Exploring Hierarchical Molecular Graph Representation in Multimodal LLMs
Chengxin Hu, Hao Li, Yihe Yuan, Jing Li, Ivor Tsang
TL;DR
This work tackles how hierarchical molecular graph representations can be effectively integrated into multimodal LLMs. It introduces M$^3$LLM, a two-stage training framework with a hierarchical graph encoder that provides atom-, motif-, and graph-level features via BRICS segmentation and a virtual graph node, combined with self-supervised and contrastive learning to align graph features with text. The experiments show that preserving multi-level graph information is not always necessary; different tasks benefit from different levels, and a dynamic projector to fuse levels is key for maximizing performance. The findings highlight the need for improved graph-text alignment and adaptive fusion strategies, offering a path toward more capable multimodal LLMs for chemistry.
Abstract
Following the milestones in large language models (LLMs) and multimodal models, we have seen a surge in applying LLMs to biochemical tasks.
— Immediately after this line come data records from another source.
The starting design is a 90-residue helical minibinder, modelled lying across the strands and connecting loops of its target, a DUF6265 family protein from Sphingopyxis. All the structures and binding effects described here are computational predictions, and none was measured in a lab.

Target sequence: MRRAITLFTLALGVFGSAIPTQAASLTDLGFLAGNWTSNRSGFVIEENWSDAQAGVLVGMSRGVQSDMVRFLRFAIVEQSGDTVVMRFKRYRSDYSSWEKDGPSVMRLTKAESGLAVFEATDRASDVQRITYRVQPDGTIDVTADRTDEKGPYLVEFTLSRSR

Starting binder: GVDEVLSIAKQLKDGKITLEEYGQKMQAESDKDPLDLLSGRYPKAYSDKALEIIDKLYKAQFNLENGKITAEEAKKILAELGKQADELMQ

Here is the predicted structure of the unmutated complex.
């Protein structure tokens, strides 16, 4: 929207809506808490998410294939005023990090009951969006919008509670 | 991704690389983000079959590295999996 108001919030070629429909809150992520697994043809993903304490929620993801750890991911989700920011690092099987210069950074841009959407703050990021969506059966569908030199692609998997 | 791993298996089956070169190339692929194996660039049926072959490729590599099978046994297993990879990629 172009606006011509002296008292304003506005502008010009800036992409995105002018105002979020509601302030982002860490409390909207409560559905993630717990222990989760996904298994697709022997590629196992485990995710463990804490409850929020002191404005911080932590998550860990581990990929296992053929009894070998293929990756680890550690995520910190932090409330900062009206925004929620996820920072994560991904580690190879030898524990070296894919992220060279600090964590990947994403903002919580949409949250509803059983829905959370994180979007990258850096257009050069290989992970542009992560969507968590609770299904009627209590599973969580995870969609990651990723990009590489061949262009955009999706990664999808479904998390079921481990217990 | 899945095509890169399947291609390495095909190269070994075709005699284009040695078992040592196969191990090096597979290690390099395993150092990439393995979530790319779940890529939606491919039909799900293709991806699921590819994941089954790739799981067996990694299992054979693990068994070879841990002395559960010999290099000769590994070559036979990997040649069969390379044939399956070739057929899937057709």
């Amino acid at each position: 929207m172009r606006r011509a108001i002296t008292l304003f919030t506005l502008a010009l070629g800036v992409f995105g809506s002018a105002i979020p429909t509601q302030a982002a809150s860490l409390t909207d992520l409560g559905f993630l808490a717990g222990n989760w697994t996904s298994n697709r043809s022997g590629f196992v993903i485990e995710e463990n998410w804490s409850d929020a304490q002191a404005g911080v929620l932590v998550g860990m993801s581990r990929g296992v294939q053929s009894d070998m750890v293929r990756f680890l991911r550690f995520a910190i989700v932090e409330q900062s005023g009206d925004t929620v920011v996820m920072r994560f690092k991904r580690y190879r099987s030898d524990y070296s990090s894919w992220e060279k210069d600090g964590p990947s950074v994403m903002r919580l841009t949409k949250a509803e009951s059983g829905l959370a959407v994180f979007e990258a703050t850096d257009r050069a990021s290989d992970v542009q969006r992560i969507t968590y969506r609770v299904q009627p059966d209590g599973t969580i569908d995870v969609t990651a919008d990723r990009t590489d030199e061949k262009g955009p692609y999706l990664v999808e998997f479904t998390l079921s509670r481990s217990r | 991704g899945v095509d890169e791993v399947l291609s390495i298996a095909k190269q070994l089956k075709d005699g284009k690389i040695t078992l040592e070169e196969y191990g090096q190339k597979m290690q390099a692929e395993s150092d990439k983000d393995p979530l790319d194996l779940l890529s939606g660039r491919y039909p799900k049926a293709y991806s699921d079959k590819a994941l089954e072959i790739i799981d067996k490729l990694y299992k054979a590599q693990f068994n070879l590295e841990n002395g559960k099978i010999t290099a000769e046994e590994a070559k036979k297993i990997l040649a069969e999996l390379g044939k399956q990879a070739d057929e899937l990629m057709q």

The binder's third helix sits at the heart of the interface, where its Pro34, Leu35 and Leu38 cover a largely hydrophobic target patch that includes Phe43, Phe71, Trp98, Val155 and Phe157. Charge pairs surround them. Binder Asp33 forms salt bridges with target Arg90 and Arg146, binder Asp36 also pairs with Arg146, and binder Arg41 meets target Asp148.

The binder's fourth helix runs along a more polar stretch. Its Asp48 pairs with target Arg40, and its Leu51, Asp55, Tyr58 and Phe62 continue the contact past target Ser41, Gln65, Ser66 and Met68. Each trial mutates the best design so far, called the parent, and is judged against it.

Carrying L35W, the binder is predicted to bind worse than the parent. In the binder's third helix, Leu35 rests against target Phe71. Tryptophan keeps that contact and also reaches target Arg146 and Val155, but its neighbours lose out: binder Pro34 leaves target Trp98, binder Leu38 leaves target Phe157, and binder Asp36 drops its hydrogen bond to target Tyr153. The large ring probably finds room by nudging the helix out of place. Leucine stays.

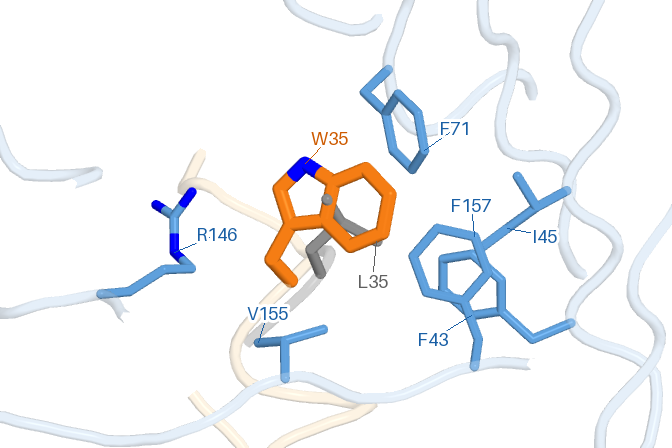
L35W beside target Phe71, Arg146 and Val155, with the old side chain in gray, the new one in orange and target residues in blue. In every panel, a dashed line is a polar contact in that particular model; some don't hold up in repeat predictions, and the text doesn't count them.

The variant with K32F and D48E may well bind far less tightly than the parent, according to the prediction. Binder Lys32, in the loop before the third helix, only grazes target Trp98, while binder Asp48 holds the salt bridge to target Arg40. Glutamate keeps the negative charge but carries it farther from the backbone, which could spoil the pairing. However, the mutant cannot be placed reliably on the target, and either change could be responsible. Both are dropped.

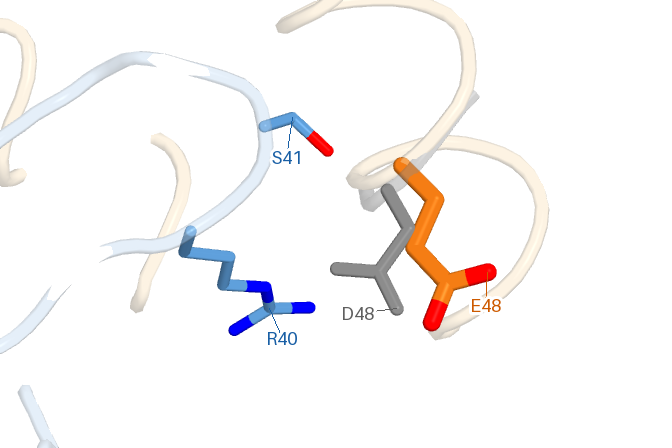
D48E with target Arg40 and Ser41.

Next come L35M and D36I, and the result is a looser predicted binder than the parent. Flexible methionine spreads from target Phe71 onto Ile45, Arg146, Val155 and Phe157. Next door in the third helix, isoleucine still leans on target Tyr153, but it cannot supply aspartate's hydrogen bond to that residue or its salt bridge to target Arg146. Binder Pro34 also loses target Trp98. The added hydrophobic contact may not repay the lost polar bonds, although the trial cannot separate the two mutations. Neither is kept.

Leveraging graph features and molecular text representations, LLMs can tackle various tasks, such as predicting chemical reaction outcomes and describing molecular properties. However, most current work overlooks the *multi-level nature* of the graph modality, even though different chemistry tasks may benefit from different feature levels. In this work, we first study the effect of feature granularity and reveal that even reducing all GNN-generated feature tokens to a single one does not significantly impact model performance. We then investigate the effect of various graph feature levels and demonstrate that both the quality of LLM-generated molecules and model performance across different tasks depend on different graph feature levels. Therefore, we conclude with two key insights: (1) current molecular-related multimodal LLMs lack a comprehensive understanding of graph features, and (2) static processing is not sufficient for hierarchical graph feature. We share our findings in detail, with the hope of paving the way for the community to develop more advanced multimodal LLMs for incorporating molecular graphs.